Exercise: Show all lines from the data that include the word "enough".

Provided entries:
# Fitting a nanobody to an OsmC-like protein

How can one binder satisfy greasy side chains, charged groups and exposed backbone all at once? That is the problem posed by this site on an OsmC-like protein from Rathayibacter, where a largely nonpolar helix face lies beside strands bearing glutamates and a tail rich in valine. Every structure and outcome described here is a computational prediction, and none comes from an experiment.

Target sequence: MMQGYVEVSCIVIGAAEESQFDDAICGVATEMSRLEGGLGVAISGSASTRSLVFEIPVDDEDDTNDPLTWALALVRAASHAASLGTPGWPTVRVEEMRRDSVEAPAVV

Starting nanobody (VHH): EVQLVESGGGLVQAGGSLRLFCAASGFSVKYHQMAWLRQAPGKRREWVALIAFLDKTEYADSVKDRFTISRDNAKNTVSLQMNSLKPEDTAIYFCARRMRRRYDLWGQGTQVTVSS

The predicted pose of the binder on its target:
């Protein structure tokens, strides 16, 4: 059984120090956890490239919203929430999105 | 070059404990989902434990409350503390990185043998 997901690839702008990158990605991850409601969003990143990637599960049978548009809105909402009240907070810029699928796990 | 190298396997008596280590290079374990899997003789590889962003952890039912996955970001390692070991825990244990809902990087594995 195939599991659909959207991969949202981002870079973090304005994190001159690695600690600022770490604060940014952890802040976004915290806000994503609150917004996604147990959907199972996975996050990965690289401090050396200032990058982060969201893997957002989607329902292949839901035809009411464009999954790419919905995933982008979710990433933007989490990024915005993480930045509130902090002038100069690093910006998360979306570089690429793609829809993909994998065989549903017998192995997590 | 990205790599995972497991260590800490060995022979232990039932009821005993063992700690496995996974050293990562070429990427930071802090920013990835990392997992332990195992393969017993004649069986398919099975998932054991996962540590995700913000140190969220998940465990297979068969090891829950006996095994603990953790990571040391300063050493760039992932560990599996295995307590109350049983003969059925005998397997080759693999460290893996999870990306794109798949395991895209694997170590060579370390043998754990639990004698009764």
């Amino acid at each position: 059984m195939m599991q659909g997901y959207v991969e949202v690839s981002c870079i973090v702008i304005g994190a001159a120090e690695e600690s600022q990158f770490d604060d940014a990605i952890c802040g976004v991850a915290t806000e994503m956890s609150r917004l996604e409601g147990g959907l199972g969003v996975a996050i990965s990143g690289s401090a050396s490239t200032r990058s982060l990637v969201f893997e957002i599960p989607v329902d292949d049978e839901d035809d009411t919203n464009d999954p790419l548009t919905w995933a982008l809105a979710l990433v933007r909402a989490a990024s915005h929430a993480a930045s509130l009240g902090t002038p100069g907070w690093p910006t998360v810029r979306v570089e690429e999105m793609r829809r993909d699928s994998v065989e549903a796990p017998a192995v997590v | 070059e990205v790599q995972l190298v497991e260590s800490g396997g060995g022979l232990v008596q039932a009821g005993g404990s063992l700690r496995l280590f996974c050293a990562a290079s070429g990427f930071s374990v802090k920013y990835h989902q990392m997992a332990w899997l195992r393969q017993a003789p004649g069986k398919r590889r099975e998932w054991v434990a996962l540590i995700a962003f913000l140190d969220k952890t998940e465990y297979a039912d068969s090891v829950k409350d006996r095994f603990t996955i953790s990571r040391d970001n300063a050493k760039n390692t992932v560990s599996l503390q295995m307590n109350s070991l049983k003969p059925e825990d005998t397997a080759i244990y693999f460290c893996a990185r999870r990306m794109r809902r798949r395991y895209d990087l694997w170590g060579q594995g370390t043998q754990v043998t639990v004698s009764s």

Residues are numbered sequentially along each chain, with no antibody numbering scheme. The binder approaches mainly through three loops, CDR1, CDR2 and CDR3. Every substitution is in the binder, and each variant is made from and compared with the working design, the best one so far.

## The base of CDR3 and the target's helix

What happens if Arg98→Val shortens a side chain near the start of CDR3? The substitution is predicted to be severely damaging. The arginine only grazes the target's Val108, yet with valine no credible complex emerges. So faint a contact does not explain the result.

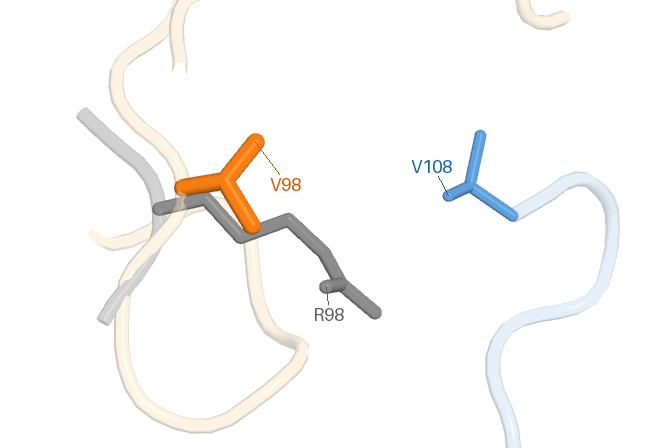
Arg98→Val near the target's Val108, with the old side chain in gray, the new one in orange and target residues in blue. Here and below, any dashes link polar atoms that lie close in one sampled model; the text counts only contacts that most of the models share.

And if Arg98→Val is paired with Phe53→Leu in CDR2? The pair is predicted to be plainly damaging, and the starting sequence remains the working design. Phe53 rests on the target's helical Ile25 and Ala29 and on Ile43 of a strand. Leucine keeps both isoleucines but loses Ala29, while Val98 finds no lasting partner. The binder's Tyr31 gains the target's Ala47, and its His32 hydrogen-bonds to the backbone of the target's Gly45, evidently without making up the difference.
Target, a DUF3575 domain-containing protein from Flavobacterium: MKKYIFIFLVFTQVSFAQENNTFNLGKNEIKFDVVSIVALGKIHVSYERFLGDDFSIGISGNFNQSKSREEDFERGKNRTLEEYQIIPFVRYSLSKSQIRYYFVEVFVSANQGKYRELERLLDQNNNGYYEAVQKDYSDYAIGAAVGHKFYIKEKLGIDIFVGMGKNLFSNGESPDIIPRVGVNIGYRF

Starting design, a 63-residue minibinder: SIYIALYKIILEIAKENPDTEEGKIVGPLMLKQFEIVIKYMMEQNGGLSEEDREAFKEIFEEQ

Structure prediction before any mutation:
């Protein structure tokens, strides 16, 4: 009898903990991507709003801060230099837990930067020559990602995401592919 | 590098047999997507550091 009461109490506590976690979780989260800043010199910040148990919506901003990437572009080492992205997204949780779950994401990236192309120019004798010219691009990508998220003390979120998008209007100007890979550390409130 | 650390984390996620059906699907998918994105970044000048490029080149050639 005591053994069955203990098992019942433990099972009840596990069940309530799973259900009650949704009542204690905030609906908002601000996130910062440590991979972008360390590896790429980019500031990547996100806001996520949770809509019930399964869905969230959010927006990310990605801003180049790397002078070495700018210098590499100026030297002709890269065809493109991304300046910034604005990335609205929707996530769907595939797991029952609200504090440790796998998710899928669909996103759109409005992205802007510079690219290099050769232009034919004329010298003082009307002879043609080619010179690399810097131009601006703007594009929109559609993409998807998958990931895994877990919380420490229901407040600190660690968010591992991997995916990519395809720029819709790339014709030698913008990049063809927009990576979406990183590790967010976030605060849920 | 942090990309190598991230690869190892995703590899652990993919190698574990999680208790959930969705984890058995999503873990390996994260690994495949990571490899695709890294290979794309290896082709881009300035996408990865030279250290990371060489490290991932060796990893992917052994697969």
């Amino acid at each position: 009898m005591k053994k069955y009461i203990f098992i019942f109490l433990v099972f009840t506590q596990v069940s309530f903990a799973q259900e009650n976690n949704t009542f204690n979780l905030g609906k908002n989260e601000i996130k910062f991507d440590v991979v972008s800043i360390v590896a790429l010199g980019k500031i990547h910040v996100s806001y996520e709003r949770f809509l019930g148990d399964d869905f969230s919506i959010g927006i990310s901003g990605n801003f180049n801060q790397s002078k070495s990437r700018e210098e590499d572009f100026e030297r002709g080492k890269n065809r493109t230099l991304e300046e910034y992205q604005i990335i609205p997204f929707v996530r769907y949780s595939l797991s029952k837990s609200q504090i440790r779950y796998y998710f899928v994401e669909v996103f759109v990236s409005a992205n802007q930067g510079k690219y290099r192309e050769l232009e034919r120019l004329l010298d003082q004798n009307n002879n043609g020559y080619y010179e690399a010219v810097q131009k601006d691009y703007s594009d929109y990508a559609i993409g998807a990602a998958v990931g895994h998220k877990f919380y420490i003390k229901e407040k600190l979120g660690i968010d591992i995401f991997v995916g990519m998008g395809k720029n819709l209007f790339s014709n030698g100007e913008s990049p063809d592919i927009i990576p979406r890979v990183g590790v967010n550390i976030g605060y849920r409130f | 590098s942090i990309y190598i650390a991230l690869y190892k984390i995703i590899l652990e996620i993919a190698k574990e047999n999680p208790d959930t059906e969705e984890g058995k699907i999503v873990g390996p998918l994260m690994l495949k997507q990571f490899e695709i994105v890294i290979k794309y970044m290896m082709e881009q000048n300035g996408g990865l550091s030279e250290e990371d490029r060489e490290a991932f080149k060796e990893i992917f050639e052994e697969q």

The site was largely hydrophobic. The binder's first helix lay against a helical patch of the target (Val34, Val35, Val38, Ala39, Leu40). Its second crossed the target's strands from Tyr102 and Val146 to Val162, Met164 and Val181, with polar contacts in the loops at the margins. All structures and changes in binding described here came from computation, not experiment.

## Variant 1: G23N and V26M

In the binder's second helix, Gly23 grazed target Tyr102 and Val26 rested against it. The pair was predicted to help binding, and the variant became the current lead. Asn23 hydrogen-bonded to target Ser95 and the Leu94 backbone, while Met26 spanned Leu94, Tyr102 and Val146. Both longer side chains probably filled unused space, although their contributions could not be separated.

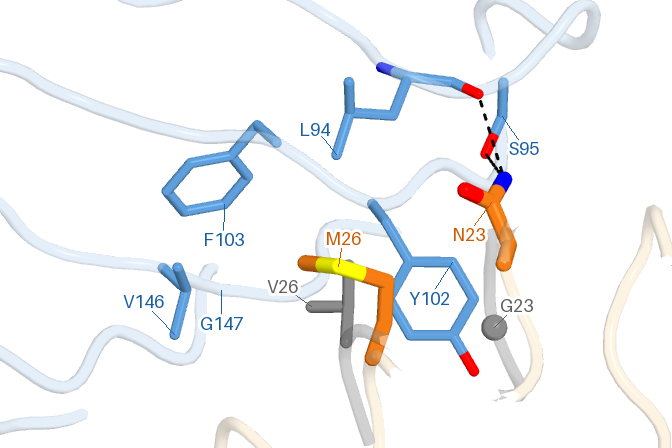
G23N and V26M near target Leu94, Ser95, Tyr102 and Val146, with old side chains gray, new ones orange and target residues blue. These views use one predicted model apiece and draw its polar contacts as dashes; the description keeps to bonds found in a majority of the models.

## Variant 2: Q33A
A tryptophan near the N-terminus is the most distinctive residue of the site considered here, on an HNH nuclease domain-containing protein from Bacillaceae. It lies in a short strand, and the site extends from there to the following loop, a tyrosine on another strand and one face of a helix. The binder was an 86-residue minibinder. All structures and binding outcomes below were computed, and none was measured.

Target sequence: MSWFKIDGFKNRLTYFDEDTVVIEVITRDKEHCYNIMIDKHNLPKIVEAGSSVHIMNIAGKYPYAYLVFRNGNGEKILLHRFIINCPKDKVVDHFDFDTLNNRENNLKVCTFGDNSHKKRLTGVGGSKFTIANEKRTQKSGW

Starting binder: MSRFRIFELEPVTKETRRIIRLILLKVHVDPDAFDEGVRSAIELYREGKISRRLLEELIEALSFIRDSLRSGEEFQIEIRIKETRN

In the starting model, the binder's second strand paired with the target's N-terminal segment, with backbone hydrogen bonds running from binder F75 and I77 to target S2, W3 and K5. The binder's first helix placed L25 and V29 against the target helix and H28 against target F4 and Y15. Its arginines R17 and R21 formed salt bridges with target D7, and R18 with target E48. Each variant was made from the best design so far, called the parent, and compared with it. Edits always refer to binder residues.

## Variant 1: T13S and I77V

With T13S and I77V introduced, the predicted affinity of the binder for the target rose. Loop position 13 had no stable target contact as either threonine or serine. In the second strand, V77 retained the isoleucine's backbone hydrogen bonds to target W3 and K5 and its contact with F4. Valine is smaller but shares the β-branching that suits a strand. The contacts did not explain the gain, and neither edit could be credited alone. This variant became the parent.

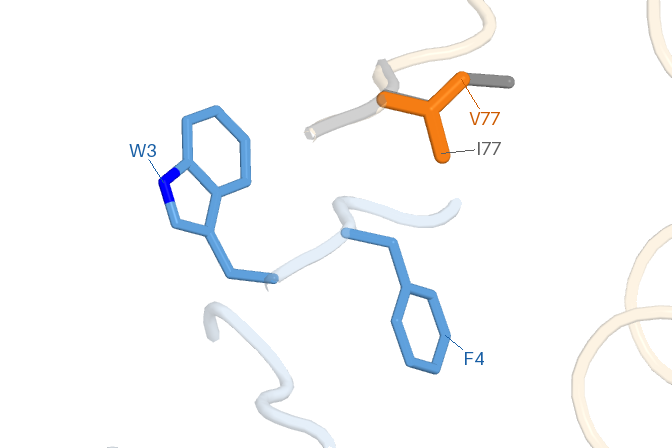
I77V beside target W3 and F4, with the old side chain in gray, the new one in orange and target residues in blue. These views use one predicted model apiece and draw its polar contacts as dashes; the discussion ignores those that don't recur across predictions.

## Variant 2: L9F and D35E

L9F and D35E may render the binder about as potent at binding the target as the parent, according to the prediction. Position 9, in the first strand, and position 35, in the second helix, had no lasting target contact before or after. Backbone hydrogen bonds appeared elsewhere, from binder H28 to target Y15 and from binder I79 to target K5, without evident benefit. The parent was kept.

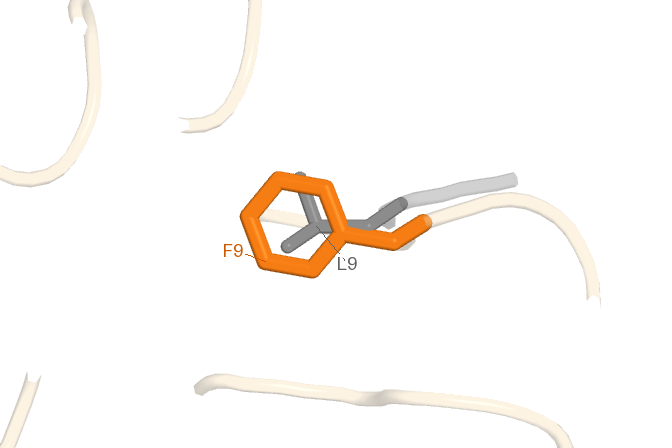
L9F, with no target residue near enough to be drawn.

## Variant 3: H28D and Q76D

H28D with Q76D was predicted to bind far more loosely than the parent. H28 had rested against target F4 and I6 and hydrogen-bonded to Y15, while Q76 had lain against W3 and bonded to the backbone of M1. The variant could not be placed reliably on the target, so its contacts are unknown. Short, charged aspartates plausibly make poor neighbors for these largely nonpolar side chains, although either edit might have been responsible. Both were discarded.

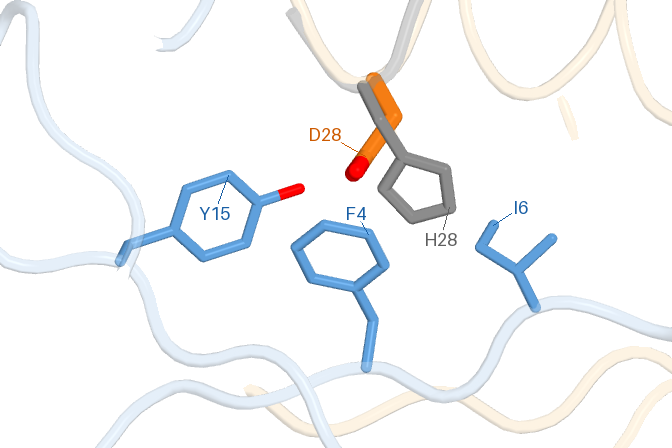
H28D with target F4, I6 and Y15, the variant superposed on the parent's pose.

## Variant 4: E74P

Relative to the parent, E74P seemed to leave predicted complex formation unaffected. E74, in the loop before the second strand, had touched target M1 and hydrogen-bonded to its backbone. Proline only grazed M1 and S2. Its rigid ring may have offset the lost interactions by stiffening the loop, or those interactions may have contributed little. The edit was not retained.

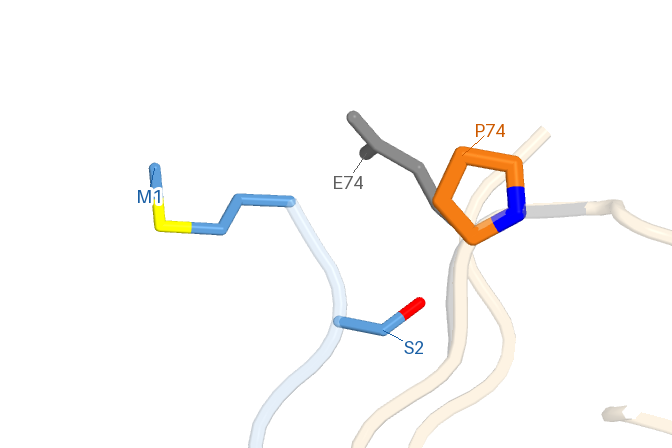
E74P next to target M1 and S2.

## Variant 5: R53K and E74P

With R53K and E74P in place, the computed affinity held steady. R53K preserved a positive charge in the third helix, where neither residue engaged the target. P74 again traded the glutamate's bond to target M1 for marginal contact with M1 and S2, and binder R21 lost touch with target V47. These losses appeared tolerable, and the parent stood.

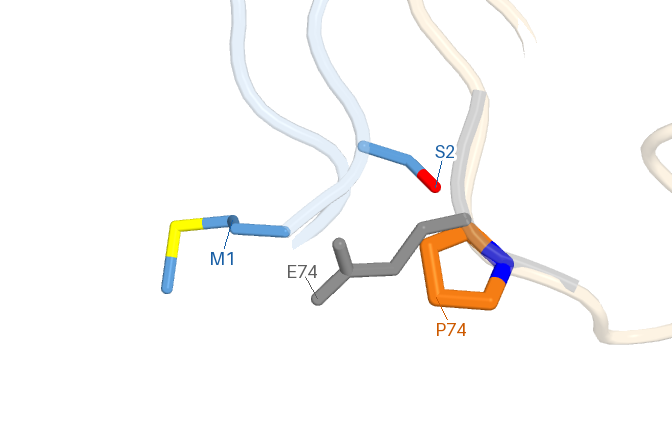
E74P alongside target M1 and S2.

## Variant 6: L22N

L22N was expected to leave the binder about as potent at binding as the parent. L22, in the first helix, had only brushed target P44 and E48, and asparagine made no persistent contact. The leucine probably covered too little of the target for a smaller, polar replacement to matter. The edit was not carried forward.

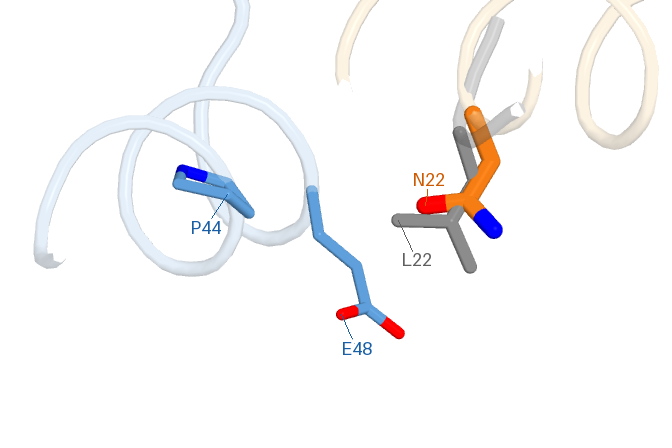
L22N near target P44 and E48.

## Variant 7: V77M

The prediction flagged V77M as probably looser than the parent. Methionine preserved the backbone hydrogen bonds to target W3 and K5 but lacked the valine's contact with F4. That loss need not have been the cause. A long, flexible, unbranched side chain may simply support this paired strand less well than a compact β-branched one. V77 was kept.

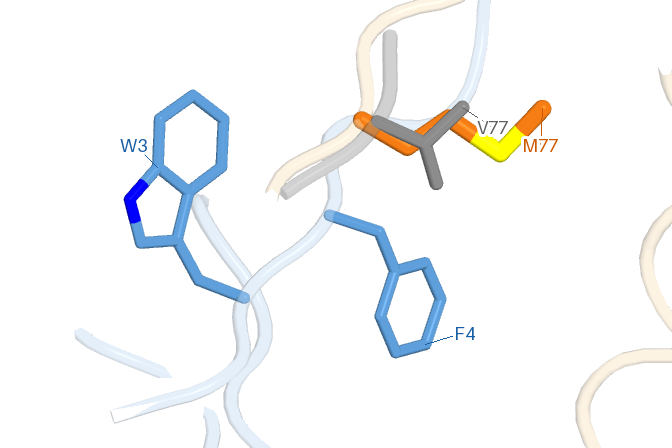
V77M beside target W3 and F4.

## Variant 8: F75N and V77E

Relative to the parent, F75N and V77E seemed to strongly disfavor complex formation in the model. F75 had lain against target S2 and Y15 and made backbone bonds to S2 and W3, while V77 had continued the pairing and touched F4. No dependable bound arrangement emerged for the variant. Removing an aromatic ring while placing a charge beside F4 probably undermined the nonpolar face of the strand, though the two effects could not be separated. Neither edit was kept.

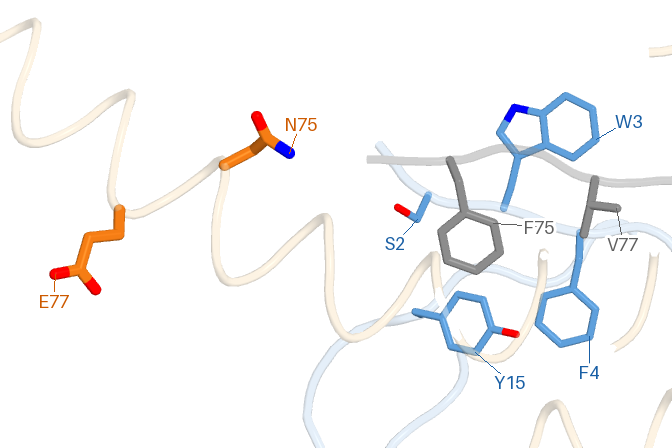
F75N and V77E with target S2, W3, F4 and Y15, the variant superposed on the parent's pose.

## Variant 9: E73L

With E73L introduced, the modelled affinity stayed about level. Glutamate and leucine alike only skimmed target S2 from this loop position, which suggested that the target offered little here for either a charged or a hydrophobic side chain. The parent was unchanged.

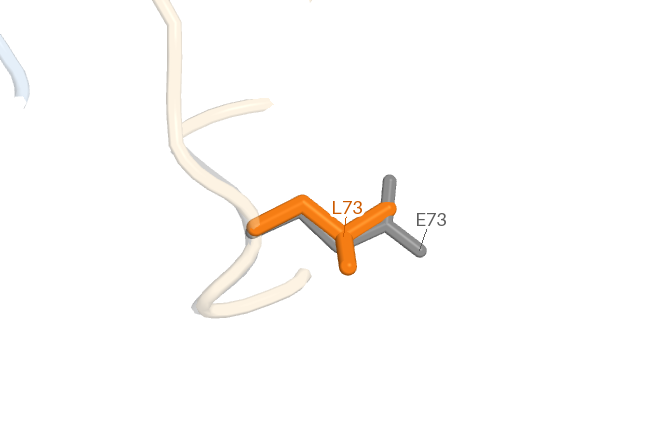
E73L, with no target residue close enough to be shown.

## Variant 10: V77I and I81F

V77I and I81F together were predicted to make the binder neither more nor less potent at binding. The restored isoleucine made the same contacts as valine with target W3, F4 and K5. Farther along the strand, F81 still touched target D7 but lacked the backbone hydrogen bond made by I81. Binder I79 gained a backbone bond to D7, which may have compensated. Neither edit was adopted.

Solution to this exercise:
L9F, with no target residue near enough to be drawn.
E73L, with no target residue close enough to be shown.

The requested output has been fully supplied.